State policeman’s complaint about lead exposure not protected under First Amendment

Federal courts have ruled that when an Illinois State Police officer complained about lead exposure on the firing range, his complaint did not raise public health issues and consequently was private and not protected under the First Amendment. -DB

First Amendment Center
January 11, 2010
By David L. Hudson Jr.

An Illinois State Police officer who complained about elevated levels of lead in his workplace has no First Amendment protection, a federal appeals court recently ruled. The court reasoned that the officer’s grievance, filed with his union, was private speech rather than speech on a matter of public concern.

Jimmy Bivens, an officer with the Illinois State Police, began working in October 2003 as the officer overseeing the firing range that provided gun training for officers. By all accounts, he did a good job at improving the facility and its operation.

However, in February 2004 Bivens began experiencing health problems that he thought might be caused by exposure to too much lead at the range.

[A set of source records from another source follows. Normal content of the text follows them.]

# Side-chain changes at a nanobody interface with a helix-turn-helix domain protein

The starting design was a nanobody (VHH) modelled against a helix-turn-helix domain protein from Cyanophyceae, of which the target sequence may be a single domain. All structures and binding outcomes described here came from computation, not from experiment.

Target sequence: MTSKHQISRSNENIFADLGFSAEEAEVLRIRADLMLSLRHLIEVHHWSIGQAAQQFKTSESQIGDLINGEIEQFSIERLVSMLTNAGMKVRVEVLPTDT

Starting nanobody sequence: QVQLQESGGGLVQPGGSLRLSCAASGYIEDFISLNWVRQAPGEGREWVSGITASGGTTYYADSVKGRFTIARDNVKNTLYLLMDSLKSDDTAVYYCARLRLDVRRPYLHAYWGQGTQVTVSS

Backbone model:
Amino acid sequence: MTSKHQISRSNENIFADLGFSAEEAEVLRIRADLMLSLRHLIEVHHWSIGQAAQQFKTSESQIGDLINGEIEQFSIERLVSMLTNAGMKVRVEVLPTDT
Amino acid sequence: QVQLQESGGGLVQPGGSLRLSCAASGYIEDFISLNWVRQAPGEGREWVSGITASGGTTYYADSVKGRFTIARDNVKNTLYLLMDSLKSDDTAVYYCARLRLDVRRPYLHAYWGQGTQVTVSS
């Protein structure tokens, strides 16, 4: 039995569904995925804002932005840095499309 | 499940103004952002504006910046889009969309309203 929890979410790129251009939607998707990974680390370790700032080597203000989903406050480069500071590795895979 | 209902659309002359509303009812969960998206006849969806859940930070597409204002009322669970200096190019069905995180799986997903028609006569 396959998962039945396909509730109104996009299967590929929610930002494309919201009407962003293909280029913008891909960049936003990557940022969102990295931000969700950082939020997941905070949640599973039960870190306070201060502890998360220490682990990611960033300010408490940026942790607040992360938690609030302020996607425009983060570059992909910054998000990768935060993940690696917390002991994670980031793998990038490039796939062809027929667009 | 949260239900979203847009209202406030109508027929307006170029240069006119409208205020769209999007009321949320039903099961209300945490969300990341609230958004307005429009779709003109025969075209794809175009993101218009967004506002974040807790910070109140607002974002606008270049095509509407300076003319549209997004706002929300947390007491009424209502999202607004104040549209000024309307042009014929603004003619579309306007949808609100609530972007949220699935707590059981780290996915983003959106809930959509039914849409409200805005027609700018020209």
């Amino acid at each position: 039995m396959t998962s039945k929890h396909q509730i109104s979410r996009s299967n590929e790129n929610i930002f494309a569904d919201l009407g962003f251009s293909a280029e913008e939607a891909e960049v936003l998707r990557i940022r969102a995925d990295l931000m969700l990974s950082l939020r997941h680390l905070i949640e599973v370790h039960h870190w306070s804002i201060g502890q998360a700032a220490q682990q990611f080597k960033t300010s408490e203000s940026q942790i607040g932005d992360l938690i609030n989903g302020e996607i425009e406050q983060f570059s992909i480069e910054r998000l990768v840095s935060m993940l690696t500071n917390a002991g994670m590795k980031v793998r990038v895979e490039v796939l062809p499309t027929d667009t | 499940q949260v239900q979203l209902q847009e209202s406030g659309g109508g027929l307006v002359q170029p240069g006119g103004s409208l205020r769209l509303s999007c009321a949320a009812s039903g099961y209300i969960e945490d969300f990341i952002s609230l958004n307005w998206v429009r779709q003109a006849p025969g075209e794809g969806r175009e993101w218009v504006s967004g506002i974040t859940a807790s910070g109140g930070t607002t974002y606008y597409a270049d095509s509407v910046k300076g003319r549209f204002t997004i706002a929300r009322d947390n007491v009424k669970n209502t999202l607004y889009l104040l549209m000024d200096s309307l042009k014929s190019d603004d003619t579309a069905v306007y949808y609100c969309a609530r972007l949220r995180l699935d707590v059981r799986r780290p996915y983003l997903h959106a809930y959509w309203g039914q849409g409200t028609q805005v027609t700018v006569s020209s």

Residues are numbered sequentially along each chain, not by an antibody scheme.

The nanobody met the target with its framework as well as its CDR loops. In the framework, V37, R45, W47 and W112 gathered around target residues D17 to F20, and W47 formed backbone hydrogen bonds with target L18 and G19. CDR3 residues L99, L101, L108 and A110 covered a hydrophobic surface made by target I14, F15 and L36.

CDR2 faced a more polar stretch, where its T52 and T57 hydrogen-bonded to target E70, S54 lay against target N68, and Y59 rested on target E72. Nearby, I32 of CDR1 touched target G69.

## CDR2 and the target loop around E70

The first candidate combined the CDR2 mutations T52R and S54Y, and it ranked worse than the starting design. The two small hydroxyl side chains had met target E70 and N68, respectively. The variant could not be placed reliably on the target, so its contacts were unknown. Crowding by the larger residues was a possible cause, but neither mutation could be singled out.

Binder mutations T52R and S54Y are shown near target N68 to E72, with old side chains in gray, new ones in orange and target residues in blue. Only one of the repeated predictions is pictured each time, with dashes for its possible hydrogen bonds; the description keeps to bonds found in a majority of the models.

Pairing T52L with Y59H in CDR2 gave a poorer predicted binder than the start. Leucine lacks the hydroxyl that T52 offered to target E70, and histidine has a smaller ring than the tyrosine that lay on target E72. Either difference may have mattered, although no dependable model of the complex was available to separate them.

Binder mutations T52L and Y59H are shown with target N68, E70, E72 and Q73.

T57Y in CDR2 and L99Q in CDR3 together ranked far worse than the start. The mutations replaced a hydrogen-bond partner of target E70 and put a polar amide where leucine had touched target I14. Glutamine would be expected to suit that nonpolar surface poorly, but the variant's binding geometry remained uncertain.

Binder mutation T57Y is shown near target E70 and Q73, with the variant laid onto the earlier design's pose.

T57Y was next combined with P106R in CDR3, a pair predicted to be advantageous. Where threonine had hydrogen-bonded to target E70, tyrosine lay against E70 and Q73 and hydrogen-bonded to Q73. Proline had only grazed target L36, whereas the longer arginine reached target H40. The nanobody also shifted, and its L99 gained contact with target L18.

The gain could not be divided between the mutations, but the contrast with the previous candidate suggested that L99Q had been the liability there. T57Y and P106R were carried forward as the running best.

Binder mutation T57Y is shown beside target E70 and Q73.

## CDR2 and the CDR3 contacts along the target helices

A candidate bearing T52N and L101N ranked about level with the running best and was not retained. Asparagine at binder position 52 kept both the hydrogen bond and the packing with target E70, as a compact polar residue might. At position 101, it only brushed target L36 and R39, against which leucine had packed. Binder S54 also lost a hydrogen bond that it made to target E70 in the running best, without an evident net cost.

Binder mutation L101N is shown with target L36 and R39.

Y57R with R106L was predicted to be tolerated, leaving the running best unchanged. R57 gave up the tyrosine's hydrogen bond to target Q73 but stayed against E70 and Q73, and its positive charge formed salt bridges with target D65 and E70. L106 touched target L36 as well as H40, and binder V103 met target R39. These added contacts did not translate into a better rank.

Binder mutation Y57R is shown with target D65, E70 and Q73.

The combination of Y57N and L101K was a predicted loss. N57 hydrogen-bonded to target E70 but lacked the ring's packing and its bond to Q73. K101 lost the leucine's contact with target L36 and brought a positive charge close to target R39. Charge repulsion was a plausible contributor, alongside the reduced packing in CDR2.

Subsequent tests in March 2004 proved Bivens correct, as his lead levels were highly elevated. He filed a grievance with his state police union about unsafe working conditions. Later in March, the range was closed for nine months.

Bivens continued suffering from health problems, leading him to file a workers’ compensation claim. After receiving some benefits but not as much as he wanted, he filed a lawsuit in federal court, alleging a First Amendment violation. He claimed that state police officials retaliated against him because of his grievance by disciplining him for no reason, disclosing confidential information about him and disseminating false information that he was faking his illness.

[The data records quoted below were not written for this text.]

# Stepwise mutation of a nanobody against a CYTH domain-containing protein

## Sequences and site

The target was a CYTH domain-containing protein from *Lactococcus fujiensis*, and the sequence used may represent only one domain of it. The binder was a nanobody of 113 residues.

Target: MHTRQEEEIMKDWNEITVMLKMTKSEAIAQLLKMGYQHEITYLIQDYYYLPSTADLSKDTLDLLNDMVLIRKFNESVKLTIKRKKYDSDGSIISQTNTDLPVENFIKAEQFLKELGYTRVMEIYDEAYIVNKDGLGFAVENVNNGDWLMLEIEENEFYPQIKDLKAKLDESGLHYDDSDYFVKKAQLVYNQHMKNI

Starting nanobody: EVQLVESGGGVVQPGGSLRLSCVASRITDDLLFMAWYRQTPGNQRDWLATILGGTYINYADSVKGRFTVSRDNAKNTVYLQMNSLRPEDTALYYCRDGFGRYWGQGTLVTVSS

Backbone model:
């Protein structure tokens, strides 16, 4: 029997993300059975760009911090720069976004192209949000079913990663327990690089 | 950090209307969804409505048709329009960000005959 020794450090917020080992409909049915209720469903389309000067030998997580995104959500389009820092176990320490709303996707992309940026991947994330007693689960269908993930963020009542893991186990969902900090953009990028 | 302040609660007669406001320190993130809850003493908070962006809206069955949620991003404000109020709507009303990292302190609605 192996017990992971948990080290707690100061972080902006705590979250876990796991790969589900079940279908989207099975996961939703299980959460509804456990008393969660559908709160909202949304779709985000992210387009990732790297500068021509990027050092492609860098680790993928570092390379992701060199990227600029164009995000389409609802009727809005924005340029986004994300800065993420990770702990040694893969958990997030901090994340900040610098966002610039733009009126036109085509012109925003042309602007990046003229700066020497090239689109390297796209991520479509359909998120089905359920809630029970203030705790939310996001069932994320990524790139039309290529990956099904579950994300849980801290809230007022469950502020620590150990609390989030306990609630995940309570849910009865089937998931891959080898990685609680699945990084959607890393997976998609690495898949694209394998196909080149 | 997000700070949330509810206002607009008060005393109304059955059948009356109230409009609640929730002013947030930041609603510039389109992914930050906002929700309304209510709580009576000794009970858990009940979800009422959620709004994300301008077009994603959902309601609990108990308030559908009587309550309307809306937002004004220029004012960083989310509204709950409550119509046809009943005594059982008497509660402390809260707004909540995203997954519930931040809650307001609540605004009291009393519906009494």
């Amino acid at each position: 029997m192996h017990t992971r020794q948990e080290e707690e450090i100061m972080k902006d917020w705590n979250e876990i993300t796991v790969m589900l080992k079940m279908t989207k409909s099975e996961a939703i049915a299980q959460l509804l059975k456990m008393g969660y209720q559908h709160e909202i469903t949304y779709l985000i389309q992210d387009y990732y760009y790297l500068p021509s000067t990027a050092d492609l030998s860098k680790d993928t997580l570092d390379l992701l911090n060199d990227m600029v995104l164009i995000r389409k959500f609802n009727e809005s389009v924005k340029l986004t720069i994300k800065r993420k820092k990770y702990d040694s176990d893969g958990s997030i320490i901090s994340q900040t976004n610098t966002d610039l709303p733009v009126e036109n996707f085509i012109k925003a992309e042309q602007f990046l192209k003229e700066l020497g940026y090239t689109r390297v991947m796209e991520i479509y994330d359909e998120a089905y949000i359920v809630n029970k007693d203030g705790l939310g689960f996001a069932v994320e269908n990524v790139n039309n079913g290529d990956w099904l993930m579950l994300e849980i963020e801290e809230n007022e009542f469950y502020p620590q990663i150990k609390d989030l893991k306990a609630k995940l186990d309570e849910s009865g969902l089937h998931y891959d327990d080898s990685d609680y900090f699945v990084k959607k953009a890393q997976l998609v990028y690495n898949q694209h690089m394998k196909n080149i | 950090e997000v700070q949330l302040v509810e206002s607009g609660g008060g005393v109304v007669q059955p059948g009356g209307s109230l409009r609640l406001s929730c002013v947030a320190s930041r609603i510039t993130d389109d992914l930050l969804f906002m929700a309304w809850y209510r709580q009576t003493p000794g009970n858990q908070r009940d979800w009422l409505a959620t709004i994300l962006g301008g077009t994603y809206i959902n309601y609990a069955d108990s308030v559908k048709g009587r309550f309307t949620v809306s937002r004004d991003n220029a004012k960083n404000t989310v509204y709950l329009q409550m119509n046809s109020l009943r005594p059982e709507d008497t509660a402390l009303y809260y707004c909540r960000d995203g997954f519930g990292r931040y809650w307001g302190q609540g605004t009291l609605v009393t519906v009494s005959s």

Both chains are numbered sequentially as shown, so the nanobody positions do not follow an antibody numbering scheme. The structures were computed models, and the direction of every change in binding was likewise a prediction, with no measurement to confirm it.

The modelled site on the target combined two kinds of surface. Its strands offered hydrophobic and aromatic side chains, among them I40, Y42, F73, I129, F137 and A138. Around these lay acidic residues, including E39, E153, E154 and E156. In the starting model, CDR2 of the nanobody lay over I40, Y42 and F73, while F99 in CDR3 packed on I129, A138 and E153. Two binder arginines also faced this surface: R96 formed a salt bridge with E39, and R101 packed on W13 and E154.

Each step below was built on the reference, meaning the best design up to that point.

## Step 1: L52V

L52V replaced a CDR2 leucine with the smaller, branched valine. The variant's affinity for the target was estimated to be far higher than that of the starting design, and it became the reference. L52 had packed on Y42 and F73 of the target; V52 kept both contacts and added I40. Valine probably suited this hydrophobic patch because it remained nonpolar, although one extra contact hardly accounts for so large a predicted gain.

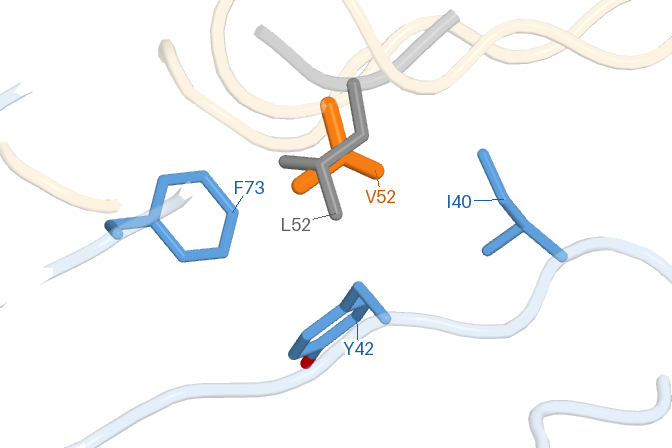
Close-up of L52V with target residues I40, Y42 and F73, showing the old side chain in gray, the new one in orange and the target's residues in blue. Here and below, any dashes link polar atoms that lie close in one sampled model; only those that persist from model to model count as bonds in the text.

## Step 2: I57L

The defendants asked a federal court for summary judgment, contending that Bivens’ claim was ruled out by the U.S. Supreme Court’s 2006 decision in Garcetti v. Ceballos. In that decision, the Court ruled that public employees have no First Amendment protection for speech made pursuant in the course of their official job duties. The defendants in Bivens’ suit claimed that his speech about the unsafe lead levels was job-related speech.

U.S. District Judge William Stiehl ruled in favor of the defendants, basing his decision on Garcetti. Stiehl determined that Bivens’s speech “was clearly related to and part of his official duties, and that he was speaking as a private citizen.”

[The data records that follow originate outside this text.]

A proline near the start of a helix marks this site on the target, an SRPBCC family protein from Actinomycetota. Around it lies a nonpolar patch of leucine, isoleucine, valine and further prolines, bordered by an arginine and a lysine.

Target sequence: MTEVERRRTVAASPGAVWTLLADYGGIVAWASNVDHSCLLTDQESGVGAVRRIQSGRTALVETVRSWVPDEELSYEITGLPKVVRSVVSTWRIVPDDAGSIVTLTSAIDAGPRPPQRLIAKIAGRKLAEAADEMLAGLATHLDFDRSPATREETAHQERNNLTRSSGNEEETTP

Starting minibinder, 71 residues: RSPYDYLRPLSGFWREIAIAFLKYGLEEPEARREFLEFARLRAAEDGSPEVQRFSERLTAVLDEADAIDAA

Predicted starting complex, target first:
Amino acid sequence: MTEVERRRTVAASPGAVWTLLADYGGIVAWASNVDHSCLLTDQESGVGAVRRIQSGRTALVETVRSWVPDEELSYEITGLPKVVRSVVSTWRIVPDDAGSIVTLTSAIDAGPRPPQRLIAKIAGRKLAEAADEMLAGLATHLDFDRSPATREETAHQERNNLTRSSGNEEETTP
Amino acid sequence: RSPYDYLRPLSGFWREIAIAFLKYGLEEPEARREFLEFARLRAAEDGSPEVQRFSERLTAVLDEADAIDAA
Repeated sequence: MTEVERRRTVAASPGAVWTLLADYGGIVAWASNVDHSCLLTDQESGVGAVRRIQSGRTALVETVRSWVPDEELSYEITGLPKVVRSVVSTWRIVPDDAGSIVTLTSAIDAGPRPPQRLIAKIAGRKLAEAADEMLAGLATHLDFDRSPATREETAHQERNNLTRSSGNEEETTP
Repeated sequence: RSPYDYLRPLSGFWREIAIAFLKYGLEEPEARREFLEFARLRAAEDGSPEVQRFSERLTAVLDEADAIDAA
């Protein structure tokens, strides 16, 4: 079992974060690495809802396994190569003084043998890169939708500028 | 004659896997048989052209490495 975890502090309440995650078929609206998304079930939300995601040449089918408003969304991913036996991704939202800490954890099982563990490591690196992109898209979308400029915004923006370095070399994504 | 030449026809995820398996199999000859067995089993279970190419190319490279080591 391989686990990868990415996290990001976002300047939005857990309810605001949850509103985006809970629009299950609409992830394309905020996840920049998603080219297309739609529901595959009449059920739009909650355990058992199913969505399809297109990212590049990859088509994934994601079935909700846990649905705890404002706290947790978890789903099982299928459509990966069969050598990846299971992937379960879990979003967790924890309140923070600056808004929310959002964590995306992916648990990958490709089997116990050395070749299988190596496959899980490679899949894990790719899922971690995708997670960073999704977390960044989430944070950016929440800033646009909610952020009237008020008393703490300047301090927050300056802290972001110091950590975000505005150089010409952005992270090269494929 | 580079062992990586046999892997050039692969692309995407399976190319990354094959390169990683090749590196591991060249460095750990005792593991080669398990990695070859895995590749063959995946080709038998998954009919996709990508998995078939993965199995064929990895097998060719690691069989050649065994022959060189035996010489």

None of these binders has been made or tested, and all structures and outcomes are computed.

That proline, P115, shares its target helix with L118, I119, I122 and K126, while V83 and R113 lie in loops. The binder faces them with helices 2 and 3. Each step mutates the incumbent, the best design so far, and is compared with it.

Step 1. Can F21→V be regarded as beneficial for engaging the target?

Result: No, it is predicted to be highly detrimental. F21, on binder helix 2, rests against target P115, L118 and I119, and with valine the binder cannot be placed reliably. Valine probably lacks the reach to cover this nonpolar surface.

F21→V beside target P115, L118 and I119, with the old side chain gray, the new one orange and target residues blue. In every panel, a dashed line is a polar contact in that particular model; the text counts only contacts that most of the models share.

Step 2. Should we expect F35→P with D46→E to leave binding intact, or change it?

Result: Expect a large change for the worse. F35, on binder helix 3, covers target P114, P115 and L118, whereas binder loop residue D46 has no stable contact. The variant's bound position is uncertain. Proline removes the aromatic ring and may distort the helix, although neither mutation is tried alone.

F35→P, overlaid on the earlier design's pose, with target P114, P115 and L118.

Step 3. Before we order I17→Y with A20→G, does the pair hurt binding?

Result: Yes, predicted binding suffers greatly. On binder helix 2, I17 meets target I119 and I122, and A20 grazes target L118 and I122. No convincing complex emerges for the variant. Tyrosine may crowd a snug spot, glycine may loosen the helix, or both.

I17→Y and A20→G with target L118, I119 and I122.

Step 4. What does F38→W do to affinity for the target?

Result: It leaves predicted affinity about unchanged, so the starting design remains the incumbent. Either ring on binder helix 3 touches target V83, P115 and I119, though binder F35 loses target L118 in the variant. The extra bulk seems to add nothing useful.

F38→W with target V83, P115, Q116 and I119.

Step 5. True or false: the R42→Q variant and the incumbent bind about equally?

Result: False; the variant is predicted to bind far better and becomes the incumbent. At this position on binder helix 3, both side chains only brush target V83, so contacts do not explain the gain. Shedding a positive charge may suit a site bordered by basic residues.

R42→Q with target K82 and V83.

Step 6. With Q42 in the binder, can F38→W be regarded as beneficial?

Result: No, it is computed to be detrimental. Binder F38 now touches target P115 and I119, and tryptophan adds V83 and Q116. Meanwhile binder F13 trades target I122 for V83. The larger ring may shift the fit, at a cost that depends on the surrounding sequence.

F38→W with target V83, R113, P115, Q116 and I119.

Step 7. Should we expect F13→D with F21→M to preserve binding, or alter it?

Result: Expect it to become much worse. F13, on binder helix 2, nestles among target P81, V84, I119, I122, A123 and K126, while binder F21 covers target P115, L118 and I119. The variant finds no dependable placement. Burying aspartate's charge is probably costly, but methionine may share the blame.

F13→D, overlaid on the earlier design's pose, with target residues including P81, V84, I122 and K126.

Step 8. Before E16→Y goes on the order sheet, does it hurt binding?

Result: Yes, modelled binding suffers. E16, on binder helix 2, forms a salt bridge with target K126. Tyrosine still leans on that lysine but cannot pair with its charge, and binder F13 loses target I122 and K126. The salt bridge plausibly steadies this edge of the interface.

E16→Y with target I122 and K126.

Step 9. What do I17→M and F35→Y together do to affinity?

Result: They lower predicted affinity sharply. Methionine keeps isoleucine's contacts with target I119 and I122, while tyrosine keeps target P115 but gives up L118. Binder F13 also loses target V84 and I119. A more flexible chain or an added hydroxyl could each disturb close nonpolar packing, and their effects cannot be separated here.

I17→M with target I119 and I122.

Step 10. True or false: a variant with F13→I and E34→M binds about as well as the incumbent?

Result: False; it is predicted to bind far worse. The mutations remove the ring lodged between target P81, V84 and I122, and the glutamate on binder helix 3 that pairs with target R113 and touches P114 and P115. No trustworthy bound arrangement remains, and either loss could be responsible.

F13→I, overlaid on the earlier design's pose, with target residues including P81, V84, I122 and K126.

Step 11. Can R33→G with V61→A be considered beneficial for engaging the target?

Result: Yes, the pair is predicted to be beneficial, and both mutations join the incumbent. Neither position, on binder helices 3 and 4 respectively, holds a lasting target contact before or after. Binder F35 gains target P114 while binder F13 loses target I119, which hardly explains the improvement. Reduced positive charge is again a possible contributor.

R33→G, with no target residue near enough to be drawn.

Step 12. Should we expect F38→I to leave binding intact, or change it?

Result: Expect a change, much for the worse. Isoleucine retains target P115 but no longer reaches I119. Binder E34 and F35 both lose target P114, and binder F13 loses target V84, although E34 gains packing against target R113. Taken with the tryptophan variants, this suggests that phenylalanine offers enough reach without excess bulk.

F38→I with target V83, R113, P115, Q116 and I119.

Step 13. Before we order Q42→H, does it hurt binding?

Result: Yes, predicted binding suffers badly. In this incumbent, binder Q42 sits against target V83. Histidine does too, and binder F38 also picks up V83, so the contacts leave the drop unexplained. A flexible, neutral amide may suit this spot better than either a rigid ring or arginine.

Bivens appealed to the 7th U.S. Circuit Court of Appeals, which also ruled against him — though for a different reason — in a unanimous three-judge panel decision in Bivens v. Trent. Rather than relying on the Garcetti rationale, the 7th Circuit panel concluded in its Jan. 6 ruling that Bivens failed to show that his speech addressed a matter of public concern or importance. In order to establish a valid First Amendment claim, public employees must establish that their speech addresses matters of public interest rather than constituting merely a private grievance.

Courts look at the form, context and particular content of an employee’s speech to make this “public concern” determination. The panel first noted that the form of Bivens’ speech was a “union grievance that was entirely internal to the ISP [Illinois State Police].” With respect to context, the panel noted that “the grievance arose as a result of Bivens’s own illness and detailed his own exposure to environmental lead at the firing range.” With respect to content, the panel noted that the grievance “made no reference to potential safety issues for the public and did not even suggest that the lead levels were high enough to endanger the public during occasional use.”

The panel concluded: “Because Bivens’s internal grievance was on a matter of purely private interest, addressing only the effect of lead contamination on himself and his work environment, it did not raise a matter of public concern and is not protected by the First Amendment.”